Collected data:
§
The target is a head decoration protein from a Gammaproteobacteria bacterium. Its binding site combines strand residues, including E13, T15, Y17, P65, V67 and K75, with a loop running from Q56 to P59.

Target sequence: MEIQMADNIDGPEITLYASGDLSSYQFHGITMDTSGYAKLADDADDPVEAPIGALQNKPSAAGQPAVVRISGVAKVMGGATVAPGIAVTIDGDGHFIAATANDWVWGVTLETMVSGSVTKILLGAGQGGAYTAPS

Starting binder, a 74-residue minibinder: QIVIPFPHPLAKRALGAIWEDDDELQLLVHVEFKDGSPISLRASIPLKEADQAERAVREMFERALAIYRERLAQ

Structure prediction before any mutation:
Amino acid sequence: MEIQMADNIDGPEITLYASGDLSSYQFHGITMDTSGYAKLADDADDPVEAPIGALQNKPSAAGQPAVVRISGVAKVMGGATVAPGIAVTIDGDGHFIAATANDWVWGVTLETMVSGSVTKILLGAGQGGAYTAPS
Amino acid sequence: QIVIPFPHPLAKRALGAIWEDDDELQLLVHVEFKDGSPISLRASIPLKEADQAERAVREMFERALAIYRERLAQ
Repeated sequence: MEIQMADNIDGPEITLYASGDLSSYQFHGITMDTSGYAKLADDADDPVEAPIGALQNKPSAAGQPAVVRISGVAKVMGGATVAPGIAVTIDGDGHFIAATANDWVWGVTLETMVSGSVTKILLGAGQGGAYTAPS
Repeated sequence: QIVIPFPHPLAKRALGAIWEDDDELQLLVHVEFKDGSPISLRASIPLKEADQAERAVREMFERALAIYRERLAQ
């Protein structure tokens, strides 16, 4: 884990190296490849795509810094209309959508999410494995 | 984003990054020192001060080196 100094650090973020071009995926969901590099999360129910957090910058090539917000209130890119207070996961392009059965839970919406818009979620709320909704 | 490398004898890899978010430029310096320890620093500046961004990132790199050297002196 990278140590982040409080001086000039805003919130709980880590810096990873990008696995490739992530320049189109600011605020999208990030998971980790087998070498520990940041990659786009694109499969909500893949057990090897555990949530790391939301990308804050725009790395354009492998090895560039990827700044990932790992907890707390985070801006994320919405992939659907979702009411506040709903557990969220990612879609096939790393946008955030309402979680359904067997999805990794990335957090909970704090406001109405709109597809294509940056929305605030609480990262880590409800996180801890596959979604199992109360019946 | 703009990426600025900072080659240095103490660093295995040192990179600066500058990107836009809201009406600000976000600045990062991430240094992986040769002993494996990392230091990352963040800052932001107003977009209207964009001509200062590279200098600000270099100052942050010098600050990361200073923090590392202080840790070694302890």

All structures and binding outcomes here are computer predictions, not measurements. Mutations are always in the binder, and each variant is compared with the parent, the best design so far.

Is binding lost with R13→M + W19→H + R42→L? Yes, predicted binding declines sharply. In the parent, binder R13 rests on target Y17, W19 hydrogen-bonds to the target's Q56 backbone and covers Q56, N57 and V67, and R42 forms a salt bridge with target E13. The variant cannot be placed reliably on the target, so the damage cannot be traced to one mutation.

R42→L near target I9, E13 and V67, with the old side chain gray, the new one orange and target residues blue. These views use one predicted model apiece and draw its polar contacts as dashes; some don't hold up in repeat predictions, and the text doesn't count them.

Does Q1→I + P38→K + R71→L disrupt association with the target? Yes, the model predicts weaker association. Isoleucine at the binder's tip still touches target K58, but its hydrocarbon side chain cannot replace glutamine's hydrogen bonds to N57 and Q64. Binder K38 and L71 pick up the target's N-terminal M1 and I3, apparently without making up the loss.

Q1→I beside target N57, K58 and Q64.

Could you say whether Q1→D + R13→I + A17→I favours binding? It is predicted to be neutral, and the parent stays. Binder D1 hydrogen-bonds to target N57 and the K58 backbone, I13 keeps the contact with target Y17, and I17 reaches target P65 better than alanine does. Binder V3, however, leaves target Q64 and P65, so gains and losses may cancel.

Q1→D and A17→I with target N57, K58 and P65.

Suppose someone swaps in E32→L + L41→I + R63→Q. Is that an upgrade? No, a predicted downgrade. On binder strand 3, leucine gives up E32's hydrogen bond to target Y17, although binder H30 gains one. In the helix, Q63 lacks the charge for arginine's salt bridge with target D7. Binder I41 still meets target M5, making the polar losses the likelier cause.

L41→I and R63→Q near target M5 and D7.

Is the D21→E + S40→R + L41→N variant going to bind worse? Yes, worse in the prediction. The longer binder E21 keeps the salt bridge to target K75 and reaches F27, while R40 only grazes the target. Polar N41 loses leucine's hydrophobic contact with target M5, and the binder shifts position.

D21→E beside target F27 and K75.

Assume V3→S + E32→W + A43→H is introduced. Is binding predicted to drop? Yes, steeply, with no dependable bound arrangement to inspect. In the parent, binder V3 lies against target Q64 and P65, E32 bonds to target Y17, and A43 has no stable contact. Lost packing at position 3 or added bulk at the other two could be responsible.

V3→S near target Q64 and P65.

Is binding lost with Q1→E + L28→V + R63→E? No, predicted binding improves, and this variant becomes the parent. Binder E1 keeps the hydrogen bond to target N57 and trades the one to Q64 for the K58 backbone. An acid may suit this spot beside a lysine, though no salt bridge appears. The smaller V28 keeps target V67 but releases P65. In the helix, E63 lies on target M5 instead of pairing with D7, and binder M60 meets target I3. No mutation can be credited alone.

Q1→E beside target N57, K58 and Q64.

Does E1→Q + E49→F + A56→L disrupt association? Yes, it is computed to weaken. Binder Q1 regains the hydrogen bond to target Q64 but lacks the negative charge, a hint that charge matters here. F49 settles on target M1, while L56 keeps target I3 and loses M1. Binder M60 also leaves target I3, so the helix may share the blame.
§
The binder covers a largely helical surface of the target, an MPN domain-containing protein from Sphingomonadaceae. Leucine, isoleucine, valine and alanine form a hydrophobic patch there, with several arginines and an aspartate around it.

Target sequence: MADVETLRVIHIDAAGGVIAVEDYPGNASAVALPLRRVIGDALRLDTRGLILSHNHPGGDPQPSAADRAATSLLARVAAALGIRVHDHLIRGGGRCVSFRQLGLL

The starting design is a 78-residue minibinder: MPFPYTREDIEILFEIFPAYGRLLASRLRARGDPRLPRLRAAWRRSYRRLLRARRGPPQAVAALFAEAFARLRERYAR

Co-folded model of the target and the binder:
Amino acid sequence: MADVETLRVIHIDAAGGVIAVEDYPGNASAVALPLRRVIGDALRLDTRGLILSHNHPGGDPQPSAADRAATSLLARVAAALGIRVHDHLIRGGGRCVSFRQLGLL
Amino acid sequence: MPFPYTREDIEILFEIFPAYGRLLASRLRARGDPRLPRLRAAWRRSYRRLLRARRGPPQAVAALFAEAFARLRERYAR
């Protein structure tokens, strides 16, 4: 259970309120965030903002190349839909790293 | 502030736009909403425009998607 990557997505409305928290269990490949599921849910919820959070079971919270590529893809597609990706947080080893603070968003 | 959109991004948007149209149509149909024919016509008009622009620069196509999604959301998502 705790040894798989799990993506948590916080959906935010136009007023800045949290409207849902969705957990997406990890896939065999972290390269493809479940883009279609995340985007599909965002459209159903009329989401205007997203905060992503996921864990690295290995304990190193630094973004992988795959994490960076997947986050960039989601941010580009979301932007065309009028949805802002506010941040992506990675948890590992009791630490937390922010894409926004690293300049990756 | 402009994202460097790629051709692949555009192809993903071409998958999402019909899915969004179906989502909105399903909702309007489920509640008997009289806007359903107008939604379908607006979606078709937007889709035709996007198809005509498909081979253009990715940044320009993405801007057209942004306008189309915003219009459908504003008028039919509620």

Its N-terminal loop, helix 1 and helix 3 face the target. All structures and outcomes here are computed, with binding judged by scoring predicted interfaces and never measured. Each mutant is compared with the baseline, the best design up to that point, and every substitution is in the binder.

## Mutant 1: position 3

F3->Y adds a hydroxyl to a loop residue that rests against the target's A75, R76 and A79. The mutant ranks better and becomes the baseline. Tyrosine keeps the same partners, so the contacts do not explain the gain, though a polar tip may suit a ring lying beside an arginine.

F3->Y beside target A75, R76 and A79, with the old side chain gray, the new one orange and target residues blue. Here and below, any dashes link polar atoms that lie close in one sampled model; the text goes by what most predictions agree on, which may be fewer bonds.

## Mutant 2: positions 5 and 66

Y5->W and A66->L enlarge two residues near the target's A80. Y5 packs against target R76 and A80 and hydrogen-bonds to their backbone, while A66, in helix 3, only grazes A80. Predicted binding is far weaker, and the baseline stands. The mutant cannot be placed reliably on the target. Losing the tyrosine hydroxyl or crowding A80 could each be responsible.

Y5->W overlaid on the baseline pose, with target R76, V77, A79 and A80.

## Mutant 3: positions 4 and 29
§
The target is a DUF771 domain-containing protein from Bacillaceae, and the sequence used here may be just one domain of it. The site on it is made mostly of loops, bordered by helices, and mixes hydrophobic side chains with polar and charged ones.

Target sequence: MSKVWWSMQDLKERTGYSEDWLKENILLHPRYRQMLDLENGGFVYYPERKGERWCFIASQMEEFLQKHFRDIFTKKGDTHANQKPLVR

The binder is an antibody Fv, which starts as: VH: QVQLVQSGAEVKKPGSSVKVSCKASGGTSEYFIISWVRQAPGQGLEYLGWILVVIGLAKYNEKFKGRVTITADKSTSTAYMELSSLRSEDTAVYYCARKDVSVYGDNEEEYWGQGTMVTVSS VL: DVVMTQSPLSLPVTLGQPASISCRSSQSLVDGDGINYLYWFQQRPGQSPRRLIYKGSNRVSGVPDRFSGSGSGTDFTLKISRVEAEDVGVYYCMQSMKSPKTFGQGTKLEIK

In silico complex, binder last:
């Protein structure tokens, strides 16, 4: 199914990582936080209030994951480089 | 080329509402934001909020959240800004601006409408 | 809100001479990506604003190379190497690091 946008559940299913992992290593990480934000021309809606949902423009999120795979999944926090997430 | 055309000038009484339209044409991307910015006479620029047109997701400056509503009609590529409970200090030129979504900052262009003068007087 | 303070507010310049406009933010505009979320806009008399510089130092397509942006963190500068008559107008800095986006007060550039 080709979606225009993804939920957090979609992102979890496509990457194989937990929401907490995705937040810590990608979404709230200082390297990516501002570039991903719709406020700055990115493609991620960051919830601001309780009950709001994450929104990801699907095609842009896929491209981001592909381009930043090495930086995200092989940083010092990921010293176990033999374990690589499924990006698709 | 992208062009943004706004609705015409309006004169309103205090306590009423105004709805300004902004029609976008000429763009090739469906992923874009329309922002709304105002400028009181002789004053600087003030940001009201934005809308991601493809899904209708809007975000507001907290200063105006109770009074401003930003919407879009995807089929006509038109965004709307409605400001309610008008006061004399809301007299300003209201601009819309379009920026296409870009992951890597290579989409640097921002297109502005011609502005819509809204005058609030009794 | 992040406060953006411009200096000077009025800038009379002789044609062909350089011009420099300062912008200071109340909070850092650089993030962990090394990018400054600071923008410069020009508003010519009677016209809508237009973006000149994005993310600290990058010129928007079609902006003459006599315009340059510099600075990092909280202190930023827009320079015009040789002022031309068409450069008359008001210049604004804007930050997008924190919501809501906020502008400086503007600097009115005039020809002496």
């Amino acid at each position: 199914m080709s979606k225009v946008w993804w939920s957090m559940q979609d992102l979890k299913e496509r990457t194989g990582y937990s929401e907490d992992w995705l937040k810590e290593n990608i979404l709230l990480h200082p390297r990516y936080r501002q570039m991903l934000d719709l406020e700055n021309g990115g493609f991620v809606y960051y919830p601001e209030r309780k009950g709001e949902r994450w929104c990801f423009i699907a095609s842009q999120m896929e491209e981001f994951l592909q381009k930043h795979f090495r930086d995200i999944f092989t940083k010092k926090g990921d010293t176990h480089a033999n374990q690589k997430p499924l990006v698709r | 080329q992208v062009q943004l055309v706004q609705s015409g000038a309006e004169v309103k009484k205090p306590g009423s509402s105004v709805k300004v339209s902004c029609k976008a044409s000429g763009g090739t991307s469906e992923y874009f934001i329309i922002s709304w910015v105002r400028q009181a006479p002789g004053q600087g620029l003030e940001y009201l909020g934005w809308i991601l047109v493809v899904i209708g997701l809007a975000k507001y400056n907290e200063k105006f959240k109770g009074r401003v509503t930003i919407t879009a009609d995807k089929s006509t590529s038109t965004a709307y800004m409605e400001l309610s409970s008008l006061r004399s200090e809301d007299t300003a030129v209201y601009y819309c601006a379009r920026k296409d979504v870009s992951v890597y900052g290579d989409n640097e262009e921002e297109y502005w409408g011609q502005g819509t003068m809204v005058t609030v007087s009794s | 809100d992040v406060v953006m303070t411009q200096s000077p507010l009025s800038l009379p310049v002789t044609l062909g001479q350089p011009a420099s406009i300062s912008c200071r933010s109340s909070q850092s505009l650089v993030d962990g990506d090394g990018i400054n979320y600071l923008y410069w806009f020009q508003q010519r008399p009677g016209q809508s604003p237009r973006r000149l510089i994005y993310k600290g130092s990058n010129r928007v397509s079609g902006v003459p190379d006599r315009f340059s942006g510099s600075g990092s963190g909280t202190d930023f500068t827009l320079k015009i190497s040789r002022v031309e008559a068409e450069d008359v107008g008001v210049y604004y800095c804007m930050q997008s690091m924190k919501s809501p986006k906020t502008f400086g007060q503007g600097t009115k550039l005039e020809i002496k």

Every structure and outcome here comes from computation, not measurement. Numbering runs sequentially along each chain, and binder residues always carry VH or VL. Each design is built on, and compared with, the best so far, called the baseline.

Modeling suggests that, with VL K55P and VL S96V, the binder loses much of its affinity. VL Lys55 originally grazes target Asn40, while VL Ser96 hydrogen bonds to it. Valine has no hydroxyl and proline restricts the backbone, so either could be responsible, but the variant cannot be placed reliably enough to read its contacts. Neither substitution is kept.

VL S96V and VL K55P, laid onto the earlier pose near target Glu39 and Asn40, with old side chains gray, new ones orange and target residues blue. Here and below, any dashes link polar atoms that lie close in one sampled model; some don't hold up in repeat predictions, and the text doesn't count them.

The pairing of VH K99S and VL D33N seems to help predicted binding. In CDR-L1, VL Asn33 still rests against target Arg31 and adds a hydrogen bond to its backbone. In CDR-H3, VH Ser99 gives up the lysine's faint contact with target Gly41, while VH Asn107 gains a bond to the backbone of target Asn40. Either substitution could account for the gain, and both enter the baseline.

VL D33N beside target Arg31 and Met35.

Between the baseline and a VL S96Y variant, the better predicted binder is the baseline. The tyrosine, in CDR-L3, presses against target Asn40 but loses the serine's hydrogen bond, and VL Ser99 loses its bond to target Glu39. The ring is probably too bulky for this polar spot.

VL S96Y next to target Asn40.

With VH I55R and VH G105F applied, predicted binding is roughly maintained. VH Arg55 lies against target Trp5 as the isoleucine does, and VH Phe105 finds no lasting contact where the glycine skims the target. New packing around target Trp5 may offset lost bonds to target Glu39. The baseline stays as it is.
§
**Task goal**
Output the lines above between the one holding "The binder is" and the one holding "In silico complex, binder", inclusive, with nothing before or after them.

**Output**
The binder is an antibody Fv, which starts as: VH: QVQLVQSGAEVKKPGSSVKVSCKASGGTSEYFIISWVRQAPGQGLEYLGWILVVIGLAKYNEKFKGRVTITADKSTSTAYMELSSLRSEDTAVYYCARKDVSVYGDNEEEYWGQGTMVTVSS VL: DVVMTQSPLSLPVTLGQPASISCRSSQSLVDGDGINYLYWFQQRPGQSPRRLIYKGSNRVSGVPDRFSGSGSGTDFTLKISRVEAEDVGVYYCMQSMKSPKTFGQGTKLEIK

In silico complex, binder last:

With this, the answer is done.